Understanding and managing AI token consumption

Tokens are the units of text that AI models process. Understanding token usage helps you optimize performance and manage costs.

What Are Tokens?

Tokens are pieces of text that AI models read and generate:

  • A token is roughly 4 characters or 0.75 words in English
  • "Hello, world!" ≈ 4 tokens
  • A 1,000-word document ≈ 1,300 tokens
  • A meeting transcript might be 5,000-50,000 tokens

Token Examples

TextApproximate Tokens
"Hello"1
"Meeting summary"2
Short sentence10-15
Paragraph50-100
1 page of text400-500
Meeting summary200-500
Full transcript5,000-50,000

Token Components

Each AI request uses tokens in two areas:

Input Tokens (Prompt)

What you send to the AI:

  • System message
  • User message
  • Context data (meeting info, transcript)

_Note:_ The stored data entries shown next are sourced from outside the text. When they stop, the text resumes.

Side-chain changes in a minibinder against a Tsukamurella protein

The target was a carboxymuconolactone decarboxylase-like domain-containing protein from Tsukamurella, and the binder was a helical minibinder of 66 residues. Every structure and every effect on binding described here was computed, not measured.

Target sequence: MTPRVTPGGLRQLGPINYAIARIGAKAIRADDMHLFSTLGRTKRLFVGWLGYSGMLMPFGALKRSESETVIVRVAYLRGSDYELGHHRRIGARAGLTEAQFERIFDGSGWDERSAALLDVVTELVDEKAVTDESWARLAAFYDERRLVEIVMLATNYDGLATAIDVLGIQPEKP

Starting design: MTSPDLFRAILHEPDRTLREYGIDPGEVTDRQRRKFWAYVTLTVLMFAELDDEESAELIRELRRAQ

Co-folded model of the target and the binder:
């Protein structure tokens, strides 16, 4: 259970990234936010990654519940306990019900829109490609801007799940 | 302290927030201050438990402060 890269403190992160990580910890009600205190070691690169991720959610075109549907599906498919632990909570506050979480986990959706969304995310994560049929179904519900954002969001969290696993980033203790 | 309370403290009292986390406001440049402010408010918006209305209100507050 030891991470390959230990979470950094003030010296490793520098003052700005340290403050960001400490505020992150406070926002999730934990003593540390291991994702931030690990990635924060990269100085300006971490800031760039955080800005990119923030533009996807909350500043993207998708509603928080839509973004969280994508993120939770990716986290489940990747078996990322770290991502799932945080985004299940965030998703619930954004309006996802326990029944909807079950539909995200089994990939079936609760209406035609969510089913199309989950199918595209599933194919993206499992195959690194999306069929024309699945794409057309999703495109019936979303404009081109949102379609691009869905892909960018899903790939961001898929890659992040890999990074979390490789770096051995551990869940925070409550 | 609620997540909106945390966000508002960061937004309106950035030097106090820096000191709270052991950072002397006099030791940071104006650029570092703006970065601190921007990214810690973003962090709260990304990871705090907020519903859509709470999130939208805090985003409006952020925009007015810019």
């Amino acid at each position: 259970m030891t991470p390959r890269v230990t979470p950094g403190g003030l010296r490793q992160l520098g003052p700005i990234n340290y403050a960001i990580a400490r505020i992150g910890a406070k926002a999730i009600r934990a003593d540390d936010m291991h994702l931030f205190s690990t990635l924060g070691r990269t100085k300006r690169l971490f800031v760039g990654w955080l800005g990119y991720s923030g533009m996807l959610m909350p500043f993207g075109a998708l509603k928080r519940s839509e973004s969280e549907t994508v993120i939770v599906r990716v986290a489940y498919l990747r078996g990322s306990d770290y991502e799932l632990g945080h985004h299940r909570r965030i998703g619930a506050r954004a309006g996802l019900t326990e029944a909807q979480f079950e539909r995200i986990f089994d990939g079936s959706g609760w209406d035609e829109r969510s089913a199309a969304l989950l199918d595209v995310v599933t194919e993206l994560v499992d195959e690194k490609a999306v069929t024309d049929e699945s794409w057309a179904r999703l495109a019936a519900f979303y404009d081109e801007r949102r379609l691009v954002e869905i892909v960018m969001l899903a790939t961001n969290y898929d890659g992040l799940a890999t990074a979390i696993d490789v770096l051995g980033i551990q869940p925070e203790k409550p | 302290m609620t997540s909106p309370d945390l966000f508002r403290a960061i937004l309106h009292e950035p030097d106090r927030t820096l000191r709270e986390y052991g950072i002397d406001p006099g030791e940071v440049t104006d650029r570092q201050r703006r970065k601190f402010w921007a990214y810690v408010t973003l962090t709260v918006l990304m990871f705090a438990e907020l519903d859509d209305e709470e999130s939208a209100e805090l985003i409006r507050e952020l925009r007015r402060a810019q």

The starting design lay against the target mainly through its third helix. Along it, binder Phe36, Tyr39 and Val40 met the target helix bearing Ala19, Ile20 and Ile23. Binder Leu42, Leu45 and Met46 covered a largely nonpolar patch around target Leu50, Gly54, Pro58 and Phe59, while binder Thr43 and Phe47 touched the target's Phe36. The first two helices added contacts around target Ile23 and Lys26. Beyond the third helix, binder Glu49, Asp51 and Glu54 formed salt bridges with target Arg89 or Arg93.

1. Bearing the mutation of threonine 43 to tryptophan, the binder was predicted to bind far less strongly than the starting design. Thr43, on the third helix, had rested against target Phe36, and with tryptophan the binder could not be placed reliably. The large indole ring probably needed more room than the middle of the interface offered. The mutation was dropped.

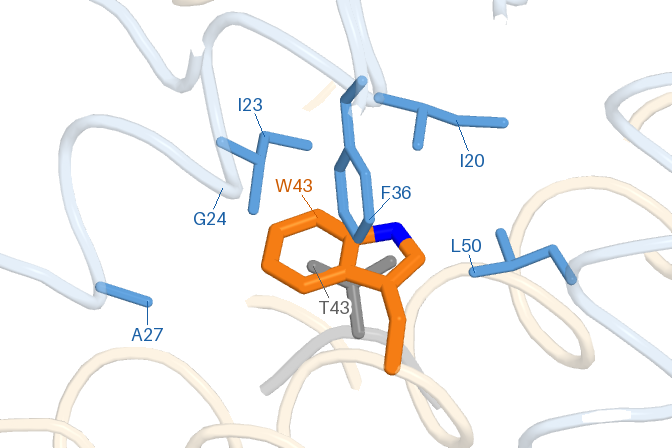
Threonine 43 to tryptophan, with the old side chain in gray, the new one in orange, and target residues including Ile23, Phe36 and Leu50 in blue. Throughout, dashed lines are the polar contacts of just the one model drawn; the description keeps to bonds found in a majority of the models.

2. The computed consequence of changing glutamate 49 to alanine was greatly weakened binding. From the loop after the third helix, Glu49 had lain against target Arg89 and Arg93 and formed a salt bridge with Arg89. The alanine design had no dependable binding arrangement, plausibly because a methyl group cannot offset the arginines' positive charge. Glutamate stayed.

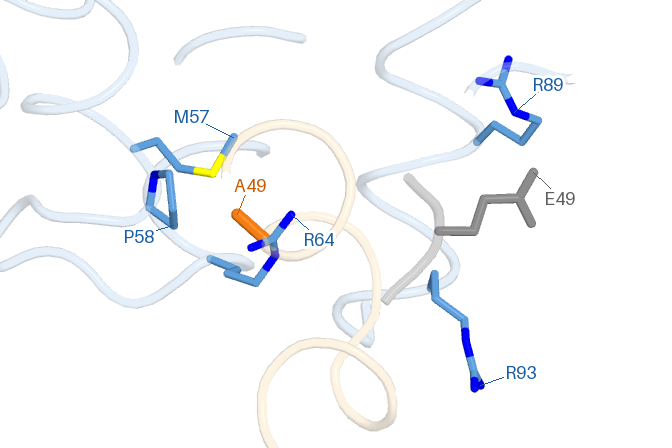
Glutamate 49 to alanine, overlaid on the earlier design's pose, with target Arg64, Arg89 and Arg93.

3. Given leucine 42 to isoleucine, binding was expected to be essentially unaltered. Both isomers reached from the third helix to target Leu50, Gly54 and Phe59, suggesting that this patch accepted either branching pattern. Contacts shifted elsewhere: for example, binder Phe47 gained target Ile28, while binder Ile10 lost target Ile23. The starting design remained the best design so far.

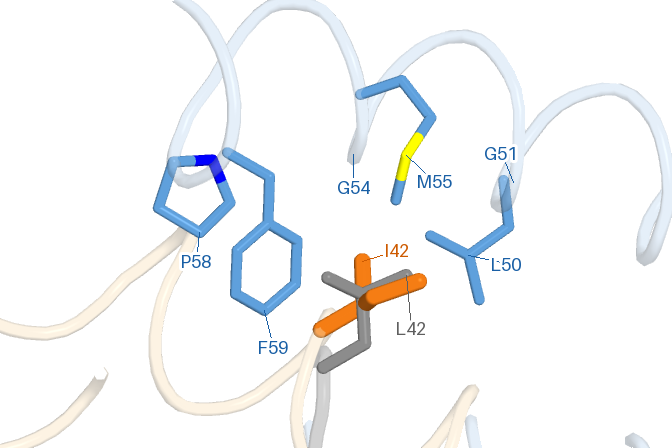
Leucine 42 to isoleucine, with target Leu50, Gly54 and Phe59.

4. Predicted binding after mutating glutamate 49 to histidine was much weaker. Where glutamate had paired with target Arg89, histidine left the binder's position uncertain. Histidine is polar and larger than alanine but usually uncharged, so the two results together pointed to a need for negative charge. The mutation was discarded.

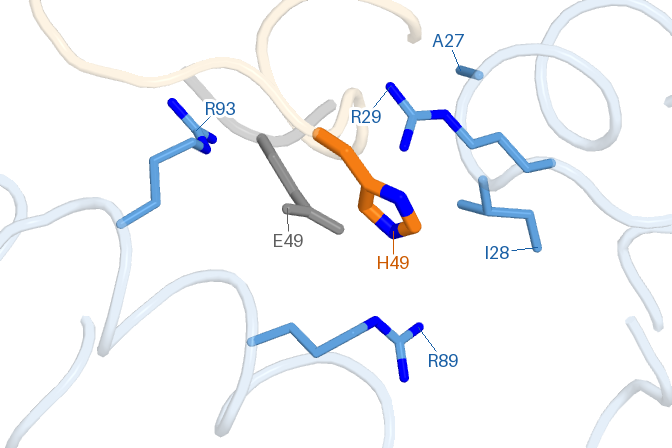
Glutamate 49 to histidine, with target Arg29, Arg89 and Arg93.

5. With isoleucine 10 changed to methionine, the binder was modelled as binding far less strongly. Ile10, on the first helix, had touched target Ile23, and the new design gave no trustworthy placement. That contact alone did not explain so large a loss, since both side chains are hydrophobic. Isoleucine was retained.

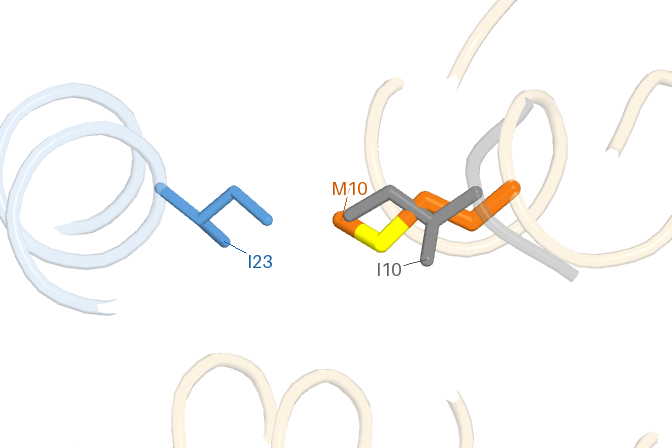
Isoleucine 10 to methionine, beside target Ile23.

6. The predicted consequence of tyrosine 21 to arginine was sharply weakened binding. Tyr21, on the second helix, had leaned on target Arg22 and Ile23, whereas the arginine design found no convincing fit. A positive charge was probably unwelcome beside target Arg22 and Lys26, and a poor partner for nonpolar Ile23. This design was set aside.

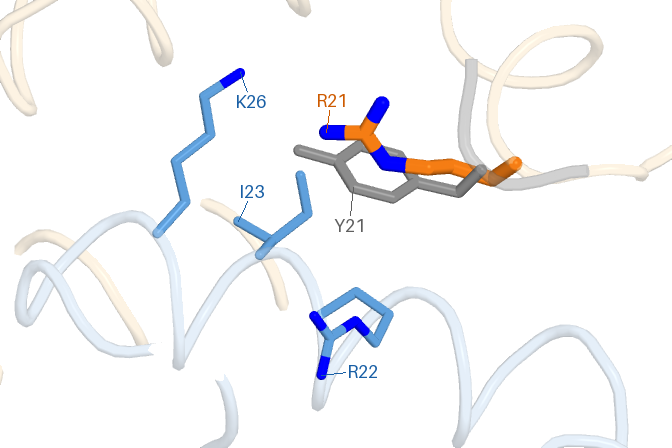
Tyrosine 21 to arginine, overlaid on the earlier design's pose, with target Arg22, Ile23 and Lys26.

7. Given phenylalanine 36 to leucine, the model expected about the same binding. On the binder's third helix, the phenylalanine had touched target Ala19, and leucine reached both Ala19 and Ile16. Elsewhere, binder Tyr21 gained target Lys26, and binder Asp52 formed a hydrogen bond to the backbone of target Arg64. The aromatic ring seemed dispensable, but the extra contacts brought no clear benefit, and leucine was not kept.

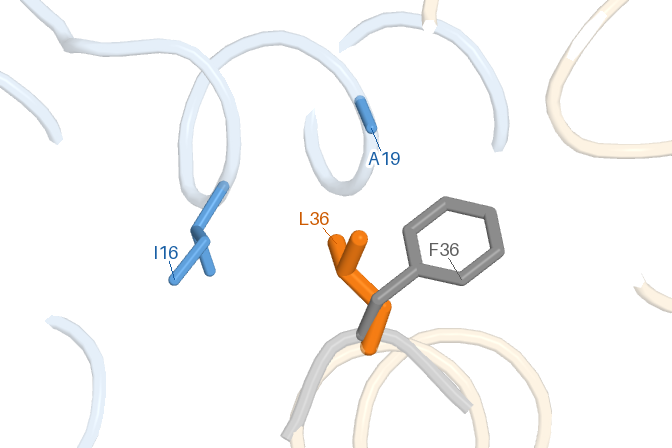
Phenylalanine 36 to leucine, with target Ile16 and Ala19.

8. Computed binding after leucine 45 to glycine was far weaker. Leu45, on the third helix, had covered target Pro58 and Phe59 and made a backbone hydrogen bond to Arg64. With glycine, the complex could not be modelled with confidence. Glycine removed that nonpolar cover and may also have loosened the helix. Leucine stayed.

Output Tokens (Completion)

What the AI generates:

  • The response
  • Structured output

Total tokens = Input tokens + Output tokens

Token Limits

Per Request Limits

ComponentLimit
Maximum input~128,000 tokens (varies by model)
Maximum output~4,000-8,000 tokens (varies by model)

Practical Limits

For optimal performance:

  • Keep prompts under 10,000 tokens
  • Target outputs under 1,000 tokens
  • Use summaries instead of full transcripts

Reducing Token Usage

1. Use Transcript Summaries

The biggest token savings come from using summaries:

High token usage:

liquid
{{ json.callRecording.transcript }}
// Could be 20,000+ tokens

Low token usage:

liquid
{{ json.callRecording.transcriptSummary }}
// Typically 500-1,000 tokens

Impact: 10-40x reduction in input tokens

2. Include Only Relevant Data

Only include data the AI needs:

Everything:

liquid
Meeting: {{ json.meeting | json }}
// Includes unnecessary metadata

Only relevant fields:

liquid
Meeting: {{ json.meeting.title }}
Attendees: {{ json.meeting.attendees | map: "name" | join: ", " }}
Summary: {{ json.callRecording.transcriptSummary }}

3. Keep Prompts Concise

Every word in your prompt uses tokens:

Verbose:

text
I would like you to carefully analyze the following meeting
transcript and then provide me with a comprehensive summary
that captures all of the key points and discussions...

Concise:

text
Summarize this meeting in 3 bullet points.
Focus on decisions and next steps.

4. Limit Output Length

Constrain output to necessary length:

liquid
Provide a summary in exactly 2-3 sentences.
Maximum 100 words.

5. Use Appropriate Return Types

Simple types use fewer output tokens:

Return TypeOutput Tokens
boolean1
integer1-2
string (short)10-50
string (long)100-500
string_list20-100

Token Estimation

Quick Estimates

Content TypeTokens
System prompt50-200
User message (basic)20-50
Meeting metadata30-100
Transcript summary500-1,500
Full transcript (30 min)10,000-20,000
Full transcript (1 hour)20,000-40,000
Summary output100-300
List output (5 items)50-100

Calculating Total Usage

Example: Meeting Summary Workflow

text
Input:
- System prompt: 100 tokens
- Meeting metadata: 50 tokens
- Transcript summary: 800 tokens
- Total input: 950 tokens

Output:
- Summary: 150 tokens

Total: ~1,100 tokens per execution

Example: Full Transcript Analysis

text
Input:
- System prompt: 100 tokens
- Meeting metadata: 50 tokens
- Full transcript: 15,000 tokens
- Total input: 15,150 tokens

Output:
- Analysis: 500 tokens

Total: ~15,650 tokens per execution

Cost Optimization Strategies

Strategy 1: Filter Before AI

Don't send everything to AI:

text
[Load Meeting] ──▶ [If: has recording?]
                        │
                        ├── Yes ──▶ [AI: Analyze]
                        │
                        └── No ───▶ [Simple notification]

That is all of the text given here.